There is a constraint on booksellers as well: for the most part they have to promote recently published books or ones about to come out. Going hard on a handsell of a book that came out fifteen years ago and sold modestly is a losing bet. (Books are both products of capitalist and aesthetic economies.) So, you go sideways. If someone likes Ben Lerner and Knausgaard, you stretch to Ali Smith and Dubravka Ugresic. All those authors have newly shelved titles. As a result, a curious young reader will get another view into the literary scene for world literature from good indie stories, but it’s still just another piece of the picture.
And on the flipside, how many bookstores in the U.S. stock Pinget’s titles? Ten? It’s hard to imagine the precursors to The Life and Opinions of Zacharias Lichter being discoverable at all. That’s odd. We have two very different systems: “Commerce” that loves sales, critical accolades, and popular appeal, and “Academia” that loves critical acceptance, secondary material, and teachability. Given this, what do you think the results are for “Roberto Bolaño Syllabus”? A million?
Alas, it’s 8,900. Lots of bookseller love; not encough critical material.
There’s something to be said about publisher branding and the online literary communities that help to keep conversations about these authors and books going. Just this past week, I saw a string of tweets from someone at AWP who bounced from Dorothy Publications to Coffee House, who recommended they go check out Archipelago, which ended up leading them to Open Letter. A wonderful world of literature is out there, if you get put on the path to find it. But there’s a larger question that’s nagging at me: Without having discovered this larger literary context, what would you possibly make of a book like The Life and Opinions of Zacharias Lichter? And what should we be doing to make sure that these gems from the past keep finding new audiences? Those books that may not sell enough to keep a Big Five publisher interested enough to keep them in print, but are valuable contributions to literary thought and culture?

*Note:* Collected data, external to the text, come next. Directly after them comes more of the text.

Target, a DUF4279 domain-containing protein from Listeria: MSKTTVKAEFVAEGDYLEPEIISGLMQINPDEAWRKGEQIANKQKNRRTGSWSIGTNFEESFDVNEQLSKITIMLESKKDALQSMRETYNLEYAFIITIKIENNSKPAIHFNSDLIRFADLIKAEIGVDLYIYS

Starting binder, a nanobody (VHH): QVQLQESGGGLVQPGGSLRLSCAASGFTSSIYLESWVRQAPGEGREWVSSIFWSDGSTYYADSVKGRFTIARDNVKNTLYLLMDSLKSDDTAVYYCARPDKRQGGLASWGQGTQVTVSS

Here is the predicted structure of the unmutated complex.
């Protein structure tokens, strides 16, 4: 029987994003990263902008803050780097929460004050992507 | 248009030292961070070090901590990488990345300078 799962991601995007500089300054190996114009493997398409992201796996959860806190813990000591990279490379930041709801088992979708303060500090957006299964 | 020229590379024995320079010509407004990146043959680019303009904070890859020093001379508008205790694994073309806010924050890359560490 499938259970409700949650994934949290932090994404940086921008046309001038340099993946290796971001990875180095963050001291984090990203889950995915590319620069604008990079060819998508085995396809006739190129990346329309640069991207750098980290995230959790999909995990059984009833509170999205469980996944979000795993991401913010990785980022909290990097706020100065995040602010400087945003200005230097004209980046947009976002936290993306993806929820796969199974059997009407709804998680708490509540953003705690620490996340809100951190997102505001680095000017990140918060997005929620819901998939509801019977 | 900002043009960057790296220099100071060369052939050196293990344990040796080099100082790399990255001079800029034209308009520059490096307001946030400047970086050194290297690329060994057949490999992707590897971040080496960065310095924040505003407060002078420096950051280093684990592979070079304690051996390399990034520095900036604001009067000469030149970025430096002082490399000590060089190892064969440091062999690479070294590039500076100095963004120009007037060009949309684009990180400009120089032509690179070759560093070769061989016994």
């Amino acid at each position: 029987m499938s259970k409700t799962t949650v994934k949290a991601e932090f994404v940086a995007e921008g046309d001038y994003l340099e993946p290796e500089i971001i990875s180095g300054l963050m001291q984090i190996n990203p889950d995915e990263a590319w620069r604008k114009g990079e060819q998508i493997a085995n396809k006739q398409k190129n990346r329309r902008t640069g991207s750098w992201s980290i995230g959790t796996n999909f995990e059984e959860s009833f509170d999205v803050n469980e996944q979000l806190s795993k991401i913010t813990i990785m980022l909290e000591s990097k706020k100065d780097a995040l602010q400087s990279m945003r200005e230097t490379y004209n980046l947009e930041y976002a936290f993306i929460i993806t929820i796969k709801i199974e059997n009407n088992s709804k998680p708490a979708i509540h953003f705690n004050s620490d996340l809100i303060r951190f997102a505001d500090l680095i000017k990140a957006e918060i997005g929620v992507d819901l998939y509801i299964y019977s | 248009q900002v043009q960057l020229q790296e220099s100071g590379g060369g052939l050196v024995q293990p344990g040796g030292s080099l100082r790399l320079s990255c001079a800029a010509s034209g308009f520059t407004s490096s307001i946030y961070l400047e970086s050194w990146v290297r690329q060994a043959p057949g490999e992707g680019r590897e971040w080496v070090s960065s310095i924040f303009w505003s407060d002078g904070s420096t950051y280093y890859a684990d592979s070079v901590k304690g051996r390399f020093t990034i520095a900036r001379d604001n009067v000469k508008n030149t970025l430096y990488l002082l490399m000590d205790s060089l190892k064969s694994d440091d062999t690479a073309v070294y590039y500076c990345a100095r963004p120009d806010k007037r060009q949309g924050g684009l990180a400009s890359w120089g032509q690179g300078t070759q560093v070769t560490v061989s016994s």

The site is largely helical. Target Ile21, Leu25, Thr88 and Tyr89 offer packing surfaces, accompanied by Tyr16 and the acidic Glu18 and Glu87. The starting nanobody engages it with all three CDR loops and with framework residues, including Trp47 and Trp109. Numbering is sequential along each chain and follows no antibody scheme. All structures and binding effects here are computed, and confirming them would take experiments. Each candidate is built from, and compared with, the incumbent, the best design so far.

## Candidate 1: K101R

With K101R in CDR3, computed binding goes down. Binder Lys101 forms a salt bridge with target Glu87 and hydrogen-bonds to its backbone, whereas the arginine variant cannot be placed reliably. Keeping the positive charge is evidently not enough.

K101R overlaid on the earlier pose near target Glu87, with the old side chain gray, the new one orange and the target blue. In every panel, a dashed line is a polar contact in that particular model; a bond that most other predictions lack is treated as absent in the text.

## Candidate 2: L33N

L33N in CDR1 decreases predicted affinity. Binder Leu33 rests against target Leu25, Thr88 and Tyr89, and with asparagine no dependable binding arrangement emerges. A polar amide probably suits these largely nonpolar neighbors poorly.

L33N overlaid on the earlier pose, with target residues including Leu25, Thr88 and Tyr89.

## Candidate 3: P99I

I have no good answers, but hopefully that’s a direction that this series can pick up again in the future. For now: Go read this book. And Mahu. And other weird shit that isn’t readily available or necessarily discussed in the classroom. Find your own reading path to the more obscure. Just because something isn’t the most popular doesn’t mean that it won’t blow your mind.
1 I’m exaggerating for effect, but not really. A few students had heard of some of the authors mentioned, but they hadn’t read any of the titles. And these are really bright students! All great readers with very interesting viewpoints. But they’ve never come across these literary figures or their writings.
2 Granted, there’s no way Flaubert is going to fade from public—or academic—consciousness, but it’s weird/disconcerting when none of the students in a class have ever read Madame Bovary.